*** Opening of MATERIAL FOR THIS EXERCISE ***

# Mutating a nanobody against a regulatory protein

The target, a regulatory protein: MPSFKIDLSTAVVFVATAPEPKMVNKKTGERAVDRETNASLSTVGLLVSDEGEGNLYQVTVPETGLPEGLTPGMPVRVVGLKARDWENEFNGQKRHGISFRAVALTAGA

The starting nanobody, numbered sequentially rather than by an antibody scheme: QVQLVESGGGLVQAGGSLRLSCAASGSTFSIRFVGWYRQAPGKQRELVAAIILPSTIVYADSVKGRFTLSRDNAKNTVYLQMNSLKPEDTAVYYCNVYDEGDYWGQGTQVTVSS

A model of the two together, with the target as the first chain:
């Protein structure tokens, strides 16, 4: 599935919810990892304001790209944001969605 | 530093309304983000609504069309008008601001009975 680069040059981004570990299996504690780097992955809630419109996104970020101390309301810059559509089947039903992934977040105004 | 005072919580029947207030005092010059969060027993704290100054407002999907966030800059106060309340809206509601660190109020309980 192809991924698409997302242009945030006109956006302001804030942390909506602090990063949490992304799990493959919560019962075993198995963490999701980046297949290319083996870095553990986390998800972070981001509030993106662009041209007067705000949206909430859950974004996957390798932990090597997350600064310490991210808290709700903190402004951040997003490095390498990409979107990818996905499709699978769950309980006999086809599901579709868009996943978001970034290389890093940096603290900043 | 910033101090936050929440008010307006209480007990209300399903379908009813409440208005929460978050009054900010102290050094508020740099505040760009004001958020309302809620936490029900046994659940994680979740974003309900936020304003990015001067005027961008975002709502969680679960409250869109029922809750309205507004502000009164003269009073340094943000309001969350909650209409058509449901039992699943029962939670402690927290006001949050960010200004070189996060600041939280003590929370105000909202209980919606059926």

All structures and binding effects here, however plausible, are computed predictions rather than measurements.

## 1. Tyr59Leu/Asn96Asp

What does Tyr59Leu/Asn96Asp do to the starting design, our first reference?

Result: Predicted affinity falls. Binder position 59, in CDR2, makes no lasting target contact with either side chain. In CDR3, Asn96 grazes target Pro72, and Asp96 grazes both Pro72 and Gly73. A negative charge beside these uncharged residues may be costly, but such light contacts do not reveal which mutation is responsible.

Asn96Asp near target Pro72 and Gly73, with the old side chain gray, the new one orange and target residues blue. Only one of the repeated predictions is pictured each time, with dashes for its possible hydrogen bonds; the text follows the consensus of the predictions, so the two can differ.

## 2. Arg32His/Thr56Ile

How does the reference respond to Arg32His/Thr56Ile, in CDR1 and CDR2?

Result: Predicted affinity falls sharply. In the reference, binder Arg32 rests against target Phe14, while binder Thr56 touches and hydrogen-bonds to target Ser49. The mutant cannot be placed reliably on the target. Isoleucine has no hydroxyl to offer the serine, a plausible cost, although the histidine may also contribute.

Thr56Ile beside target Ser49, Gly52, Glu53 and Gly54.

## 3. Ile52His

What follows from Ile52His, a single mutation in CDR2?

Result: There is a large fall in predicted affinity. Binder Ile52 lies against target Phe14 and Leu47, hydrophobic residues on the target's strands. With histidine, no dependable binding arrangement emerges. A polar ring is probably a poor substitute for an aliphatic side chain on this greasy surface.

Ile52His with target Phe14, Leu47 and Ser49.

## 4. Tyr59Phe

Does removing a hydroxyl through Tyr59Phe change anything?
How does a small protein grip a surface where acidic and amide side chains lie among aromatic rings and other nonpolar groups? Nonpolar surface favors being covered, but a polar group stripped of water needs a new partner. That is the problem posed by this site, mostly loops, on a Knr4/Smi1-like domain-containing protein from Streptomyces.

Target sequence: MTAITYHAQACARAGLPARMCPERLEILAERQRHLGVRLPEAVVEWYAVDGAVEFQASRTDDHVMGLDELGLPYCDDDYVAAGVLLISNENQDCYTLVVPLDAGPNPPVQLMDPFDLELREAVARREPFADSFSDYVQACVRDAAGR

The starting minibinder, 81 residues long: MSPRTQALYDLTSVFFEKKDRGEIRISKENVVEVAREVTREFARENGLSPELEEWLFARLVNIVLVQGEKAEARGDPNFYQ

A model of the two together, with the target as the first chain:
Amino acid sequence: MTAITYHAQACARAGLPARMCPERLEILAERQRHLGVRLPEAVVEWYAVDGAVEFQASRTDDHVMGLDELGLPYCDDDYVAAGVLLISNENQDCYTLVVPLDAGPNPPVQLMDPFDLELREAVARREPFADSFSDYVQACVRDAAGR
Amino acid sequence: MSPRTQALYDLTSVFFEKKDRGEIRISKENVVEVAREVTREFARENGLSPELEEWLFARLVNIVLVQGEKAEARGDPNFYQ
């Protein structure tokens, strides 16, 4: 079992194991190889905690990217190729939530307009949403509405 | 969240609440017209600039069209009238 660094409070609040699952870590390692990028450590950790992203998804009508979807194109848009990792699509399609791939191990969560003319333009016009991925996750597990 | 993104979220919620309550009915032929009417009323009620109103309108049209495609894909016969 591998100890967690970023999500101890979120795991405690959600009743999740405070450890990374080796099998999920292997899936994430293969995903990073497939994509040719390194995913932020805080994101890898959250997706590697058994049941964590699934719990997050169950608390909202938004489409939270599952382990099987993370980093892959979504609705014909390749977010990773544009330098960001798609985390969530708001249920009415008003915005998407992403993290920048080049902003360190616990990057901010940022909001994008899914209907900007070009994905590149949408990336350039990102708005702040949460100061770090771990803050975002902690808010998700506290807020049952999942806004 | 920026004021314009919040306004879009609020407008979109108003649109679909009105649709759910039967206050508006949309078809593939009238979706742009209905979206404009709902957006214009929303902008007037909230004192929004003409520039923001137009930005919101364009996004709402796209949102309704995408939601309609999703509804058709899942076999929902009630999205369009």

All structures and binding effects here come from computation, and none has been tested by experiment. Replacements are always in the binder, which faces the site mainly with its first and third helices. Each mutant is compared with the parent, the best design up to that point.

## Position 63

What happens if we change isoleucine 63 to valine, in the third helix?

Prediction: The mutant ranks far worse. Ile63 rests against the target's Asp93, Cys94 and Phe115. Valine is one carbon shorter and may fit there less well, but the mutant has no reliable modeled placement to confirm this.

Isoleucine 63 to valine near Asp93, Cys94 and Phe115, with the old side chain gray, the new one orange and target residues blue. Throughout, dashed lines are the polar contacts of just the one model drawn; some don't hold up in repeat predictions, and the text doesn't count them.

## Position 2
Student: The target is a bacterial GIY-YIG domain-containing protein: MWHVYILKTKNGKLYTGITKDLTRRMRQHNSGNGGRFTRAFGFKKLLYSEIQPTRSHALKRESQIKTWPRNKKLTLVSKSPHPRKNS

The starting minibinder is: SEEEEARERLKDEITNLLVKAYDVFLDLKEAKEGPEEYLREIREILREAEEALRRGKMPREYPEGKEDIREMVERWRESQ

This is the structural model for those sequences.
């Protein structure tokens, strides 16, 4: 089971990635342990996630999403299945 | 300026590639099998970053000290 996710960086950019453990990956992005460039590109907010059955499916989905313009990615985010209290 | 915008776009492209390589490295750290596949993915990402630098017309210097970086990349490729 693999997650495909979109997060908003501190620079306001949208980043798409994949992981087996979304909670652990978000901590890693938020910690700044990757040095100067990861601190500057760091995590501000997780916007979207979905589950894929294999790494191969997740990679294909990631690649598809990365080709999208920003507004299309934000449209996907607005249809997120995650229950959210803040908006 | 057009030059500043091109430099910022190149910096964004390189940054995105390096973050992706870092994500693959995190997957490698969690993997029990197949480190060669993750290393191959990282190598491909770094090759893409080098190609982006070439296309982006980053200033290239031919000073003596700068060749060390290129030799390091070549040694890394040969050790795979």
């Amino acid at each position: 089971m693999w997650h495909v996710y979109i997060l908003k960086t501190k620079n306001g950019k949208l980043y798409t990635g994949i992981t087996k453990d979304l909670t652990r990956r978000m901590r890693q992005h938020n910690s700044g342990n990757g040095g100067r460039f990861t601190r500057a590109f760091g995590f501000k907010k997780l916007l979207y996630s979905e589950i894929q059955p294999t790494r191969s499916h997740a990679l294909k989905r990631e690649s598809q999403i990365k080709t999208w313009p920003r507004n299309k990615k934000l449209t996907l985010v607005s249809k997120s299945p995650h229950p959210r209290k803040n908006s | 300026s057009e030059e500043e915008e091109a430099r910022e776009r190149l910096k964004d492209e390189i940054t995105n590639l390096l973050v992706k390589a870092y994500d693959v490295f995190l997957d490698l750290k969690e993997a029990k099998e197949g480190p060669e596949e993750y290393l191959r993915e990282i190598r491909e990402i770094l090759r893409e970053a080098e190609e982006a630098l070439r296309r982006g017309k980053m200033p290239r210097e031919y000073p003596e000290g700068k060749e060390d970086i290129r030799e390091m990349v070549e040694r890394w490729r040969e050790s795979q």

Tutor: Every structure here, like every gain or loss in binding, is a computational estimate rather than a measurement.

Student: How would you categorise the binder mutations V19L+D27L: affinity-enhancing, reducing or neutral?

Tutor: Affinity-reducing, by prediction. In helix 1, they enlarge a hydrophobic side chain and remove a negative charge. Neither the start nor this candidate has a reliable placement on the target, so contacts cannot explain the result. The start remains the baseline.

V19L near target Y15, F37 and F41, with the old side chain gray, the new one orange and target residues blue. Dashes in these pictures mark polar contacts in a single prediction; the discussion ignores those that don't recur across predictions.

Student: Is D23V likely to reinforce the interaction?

*** Close of MATERIAL FOR THIS EXERCISE ***

_WHAT TO PRODUCE:_ Keeping every character as it is, restate the lines above that run from the line with "All structures and binding effects here come" through the line with "This is the", both included, and nothing else.

_TASK RESPONSE:_
All structures and binding effects here come from computation, and none has been tested by experiment. Replacements are always in the binder, which faces the site mainly with its first and third helices. Each mutant is compared with the parent, the best design up to that point.

## Position 63

What happens if we change isoleucine 63 to valine, in the third helix?

Prediction: The mutant ranks far worse. Ile63 rests against the target's Asp93, Cys94 and Phe115. Valine is one carbon shorter and may fit there less well, but the mutant has no reliable modeled placement to confirm this.

Isoleucine 63 to valine near Asp93, Cys94 and Phe115, with the old side chain gray, the new one orange and target residues blue. Throughout, dashed lines are the polar contacts of just the one model drawn; some don't hold up in repeat predictions, and the text doesn't count them.

## Position 2
Student: The target is a bacterial GIY-YIG domain-containing protein: MWHVYILKTKNGKLYTGITKDLTRRMRQHNSGNGGRFTRAFGFKKLLYSEIQPTRSHALKRESQIKTWPRNKKLTLVSKSPHPRKNS

The starting minibinder is: SEEEEARERLKDEITNLLVKAYDVFLDLKEAKEGPEEYLREIREILREAEEALRRGKMPREYPEGKEDIREMVERWRESQ

This is the structural model for those sequences.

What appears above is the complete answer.